Like the Obama administration these Kern County
agencies disclose too little of the information most
needed by the press and public to hold them accountable
for their policies and actions. Even very locally, from
public school districts to government contractors, there is
an ongoing effort to shield and obscure the business of
government from the public and necessary
accountability.
The Obama administration
 has established legal policies that disrupt
relationships between journalists and government
sources;
 has established surveillance programs that cast doubt
on journalists’ ability to protect those sources;
 has implemented restrictive practices for disclosing
information that make it more difficult to hold the
government accountable for its actions and decisionmaking;
 makes use of administration-controlled media to
circumvent scrutiny by the press.
Just one example for the too many intimidating activities
of the federal government: On May 13, 2013 the Justice
Department informed the Associated Press (AP) that as
part of its investigation of a AP story in 2012 about the
CIA’s covert operation in Yemen, it had secretly
subpoenaed and seized all records for twenty AP
telephone lines and switchboards for April and May of
2012. The records included outgoing calls for the work
and personal phone lines of individual reporters, for AP
news bureau lines in New York, Washington, and
Hartford, Connecticut, and for the main AP phone

number in the press gallery of the U.S. House of
Representatives. Although only five AP reporters and an
editor were involved in the May 12, 2012, Yemen story,
“thousands upon thousands of newsgathering calls” by
more than 100 AP journalists using newsroom, home,
and mobile phones were included in the seized records.
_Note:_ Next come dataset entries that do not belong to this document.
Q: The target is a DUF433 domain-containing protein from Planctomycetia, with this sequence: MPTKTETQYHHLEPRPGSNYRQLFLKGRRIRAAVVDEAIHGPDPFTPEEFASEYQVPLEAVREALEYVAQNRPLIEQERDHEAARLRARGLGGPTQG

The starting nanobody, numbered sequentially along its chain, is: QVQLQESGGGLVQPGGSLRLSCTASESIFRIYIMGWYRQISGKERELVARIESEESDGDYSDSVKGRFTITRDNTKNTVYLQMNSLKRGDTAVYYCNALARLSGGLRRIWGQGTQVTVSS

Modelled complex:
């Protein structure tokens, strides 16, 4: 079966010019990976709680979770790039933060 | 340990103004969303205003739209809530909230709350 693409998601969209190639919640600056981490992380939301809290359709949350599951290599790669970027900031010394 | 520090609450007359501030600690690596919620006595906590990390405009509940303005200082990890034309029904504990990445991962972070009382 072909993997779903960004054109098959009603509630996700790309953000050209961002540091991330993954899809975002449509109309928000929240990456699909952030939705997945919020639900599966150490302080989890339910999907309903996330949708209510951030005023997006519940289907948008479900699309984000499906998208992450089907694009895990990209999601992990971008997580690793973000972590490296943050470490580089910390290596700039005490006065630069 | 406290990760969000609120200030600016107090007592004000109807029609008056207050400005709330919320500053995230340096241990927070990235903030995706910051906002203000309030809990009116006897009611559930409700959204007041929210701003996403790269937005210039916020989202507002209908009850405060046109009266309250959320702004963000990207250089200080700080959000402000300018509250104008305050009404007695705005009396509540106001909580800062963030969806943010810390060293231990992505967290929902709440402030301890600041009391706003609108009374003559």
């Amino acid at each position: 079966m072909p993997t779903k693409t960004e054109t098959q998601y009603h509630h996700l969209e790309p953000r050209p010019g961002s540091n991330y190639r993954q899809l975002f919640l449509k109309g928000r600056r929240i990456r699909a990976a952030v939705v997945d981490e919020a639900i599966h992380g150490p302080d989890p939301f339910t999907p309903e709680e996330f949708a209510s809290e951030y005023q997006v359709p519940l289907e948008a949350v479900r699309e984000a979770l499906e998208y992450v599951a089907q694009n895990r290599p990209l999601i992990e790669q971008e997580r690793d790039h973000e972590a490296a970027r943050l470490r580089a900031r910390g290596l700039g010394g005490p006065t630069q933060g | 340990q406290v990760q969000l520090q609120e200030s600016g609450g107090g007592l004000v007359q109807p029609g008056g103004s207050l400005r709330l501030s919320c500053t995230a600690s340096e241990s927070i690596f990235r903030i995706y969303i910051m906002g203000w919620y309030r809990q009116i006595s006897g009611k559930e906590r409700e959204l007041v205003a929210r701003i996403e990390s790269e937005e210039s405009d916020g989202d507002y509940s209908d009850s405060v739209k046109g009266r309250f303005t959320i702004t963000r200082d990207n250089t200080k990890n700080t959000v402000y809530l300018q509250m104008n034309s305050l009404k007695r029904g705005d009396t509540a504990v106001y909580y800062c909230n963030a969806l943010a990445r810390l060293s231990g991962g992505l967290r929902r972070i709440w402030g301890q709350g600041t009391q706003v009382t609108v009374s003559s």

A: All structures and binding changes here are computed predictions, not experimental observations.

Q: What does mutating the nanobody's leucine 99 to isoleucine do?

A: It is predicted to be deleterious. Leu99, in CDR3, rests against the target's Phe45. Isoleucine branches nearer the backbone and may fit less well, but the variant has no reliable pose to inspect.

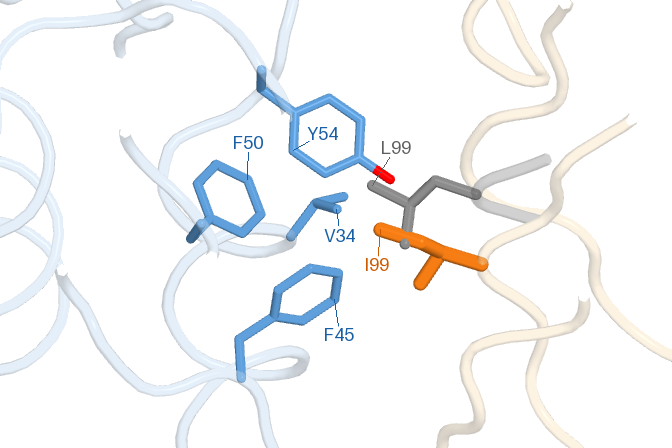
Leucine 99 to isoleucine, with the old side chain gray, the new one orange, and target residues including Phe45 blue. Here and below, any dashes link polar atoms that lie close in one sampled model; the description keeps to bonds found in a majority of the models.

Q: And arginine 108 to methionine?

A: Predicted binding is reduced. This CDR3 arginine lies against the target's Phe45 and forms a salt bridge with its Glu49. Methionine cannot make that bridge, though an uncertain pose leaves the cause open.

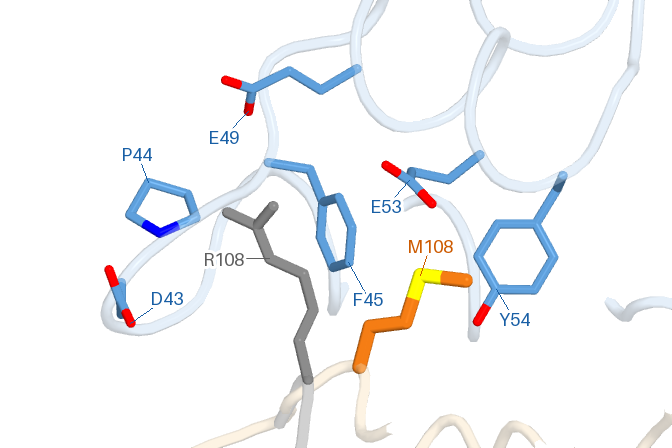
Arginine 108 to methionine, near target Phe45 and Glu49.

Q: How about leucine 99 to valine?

Subsequently, a coalition of more than 50 American
news media organizations—including the Newspaper
Association of America, National Association of
Broadcasters, American Society of News Editors, Society
of Professional Journalists, ABC, NBC, CNN, NPR,
Gannett, McClatchy, Tribune, The New York Times, and
The Washington Post—joined the Reporters Committee
for the Freedom of the Press in a strong protest letter to
the Department of Justice.
If this kind of intimidation takes place on the highest
level of government, the bullying actions of law
enforcement officers in Ferguson, Missouri should come
to no surprise. Once the Department of Justice began
using its own police powers against the First Amendment
rights of the news media and the public’s interest in
reporting all manner of government conduct, than a local
trooper will follow suit.
As journalists throughout the U.S. state much too often,
"there is across-the-board hostility to the media... they
don’t return repeated phone calls and e-mails... instead,
they feel entitled to and expect supportive media
coverage.”
None of these measures is anything like the government
controls, censorship, repression, physical danger, and
even death that journalists and their sources face daily in
many countries throughout the world—from Asia, the
Middle East and Africa to parts of Eastern Europe and
Latin America. However 45 nations around the globe
guarantee and ensure a higher level of Freedom of the
Press than the United States.
The administration of government has become more
complex, the opportunities for malfeasance and
corruption have multiplied, crime has grown to most
serious proportions, and the danger of its protection by
unfaithful officials and of the impairment of the
fundamental security of life and property by criminal
alliances and official neglect, emphasizes the primary
need of a vigilant and courageous press.